Recorded data
>>>
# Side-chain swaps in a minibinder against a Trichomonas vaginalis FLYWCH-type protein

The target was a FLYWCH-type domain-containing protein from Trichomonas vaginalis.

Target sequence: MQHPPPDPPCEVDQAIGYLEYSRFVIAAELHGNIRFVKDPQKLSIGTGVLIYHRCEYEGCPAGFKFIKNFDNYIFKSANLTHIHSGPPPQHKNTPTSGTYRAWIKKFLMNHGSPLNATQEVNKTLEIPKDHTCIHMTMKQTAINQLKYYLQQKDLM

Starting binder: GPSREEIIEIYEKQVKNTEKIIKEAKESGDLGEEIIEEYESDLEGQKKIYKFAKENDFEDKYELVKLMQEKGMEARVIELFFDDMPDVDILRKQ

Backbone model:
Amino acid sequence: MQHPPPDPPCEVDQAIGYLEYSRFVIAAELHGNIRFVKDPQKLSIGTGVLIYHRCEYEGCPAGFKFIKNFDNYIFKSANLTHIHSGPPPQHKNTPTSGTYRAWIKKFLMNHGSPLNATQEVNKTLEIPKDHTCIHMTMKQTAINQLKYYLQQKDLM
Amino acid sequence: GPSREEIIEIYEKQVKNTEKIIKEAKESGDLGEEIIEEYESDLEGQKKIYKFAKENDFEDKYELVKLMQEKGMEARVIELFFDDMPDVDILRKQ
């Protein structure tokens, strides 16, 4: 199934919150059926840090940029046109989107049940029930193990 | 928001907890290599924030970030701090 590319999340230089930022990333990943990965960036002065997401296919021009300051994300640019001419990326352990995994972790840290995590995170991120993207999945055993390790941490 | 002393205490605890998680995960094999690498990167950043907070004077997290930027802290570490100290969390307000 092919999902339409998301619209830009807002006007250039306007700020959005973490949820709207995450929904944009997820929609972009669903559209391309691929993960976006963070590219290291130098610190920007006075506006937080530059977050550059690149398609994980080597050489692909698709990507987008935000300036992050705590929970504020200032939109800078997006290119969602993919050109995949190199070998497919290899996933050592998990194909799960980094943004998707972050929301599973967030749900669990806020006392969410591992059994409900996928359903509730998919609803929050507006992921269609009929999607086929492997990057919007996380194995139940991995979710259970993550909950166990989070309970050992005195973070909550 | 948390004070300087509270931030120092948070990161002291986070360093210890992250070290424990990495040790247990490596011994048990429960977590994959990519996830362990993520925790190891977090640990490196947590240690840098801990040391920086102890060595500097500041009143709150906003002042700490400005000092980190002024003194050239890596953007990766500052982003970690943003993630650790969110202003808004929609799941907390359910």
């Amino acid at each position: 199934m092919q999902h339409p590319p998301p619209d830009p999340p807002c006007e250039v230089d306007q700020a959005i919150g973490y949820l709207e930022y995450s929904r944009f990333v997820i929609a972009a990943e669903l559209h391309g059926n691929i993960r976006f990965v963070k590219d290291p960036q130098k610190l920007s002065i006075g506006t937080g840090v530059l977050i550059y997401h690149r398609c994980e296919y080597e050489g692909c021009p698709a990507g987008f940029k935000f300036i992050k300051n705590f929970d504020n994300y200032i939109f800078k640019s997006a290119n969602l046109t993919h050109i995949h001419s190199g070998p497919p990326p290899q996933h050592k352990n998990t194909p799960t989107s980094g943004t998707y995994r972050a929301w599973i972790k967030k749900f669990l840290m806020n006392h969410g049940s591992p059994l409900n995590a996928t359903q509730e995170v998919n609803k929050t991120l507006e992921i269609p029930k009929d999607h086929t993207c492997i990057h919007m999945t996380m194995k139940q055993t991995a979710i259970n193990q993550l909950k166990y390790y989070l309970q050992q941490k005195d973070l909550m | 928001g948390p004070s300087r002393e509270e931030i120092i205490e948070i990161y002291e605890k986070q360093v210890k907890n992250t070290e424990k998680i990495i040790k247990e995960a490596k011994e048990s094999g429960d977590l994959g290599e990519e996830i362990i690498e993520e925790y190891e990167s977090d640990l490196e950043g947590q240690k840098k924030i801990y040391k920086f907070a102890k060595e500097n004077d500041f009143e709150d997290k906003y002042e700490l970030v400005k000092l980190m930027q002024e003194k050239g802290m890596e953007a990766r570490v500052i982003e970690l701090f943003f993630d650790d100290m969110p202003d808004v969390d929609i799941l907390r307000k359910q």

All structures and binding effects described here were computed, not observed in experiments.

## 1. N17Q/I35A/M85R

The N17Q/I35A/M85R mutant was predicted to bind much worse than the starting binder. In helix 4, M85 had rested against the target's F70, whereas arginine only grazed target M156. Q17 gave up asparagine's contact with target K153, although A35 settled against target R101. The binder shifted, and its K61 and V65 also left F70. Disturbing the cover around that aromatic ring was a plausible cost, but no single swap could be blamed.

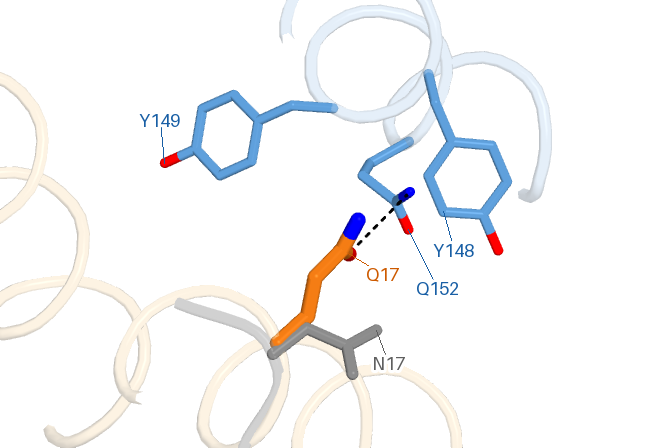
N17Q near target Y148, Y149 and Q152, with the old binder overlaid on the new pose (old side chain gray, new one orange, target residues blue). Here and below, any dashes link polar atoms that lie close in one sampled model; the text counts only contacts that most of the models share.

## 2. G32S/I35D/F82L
<<<
**Instructions for the task:** Find the word "with" in the entries above, then copy each line that holds it.

**Exercise output:**
The N17Q/I35A/M85R mutant was predicted to bind much worse than the starting binder. In helix 4, M85 had rested against the target's F70, whereas arginine only grazed target M156. Q17 gave up asparagine's contact with target K153, although A35 settled against target R101. The binder shifted, and its K61 and V65 also left F70. Disturbing the cover around that aromatic ring was a plausible cost, but no single swap could be blamed.
N17Q near target Y148, Y149 and Q152, with the old binder overlaid on the new pose (old side chain gray, new one orange, target residues blue). Here and below, any dashes link polar atoms that lie close in one sampled model; the text counts only contacts that most of the models share.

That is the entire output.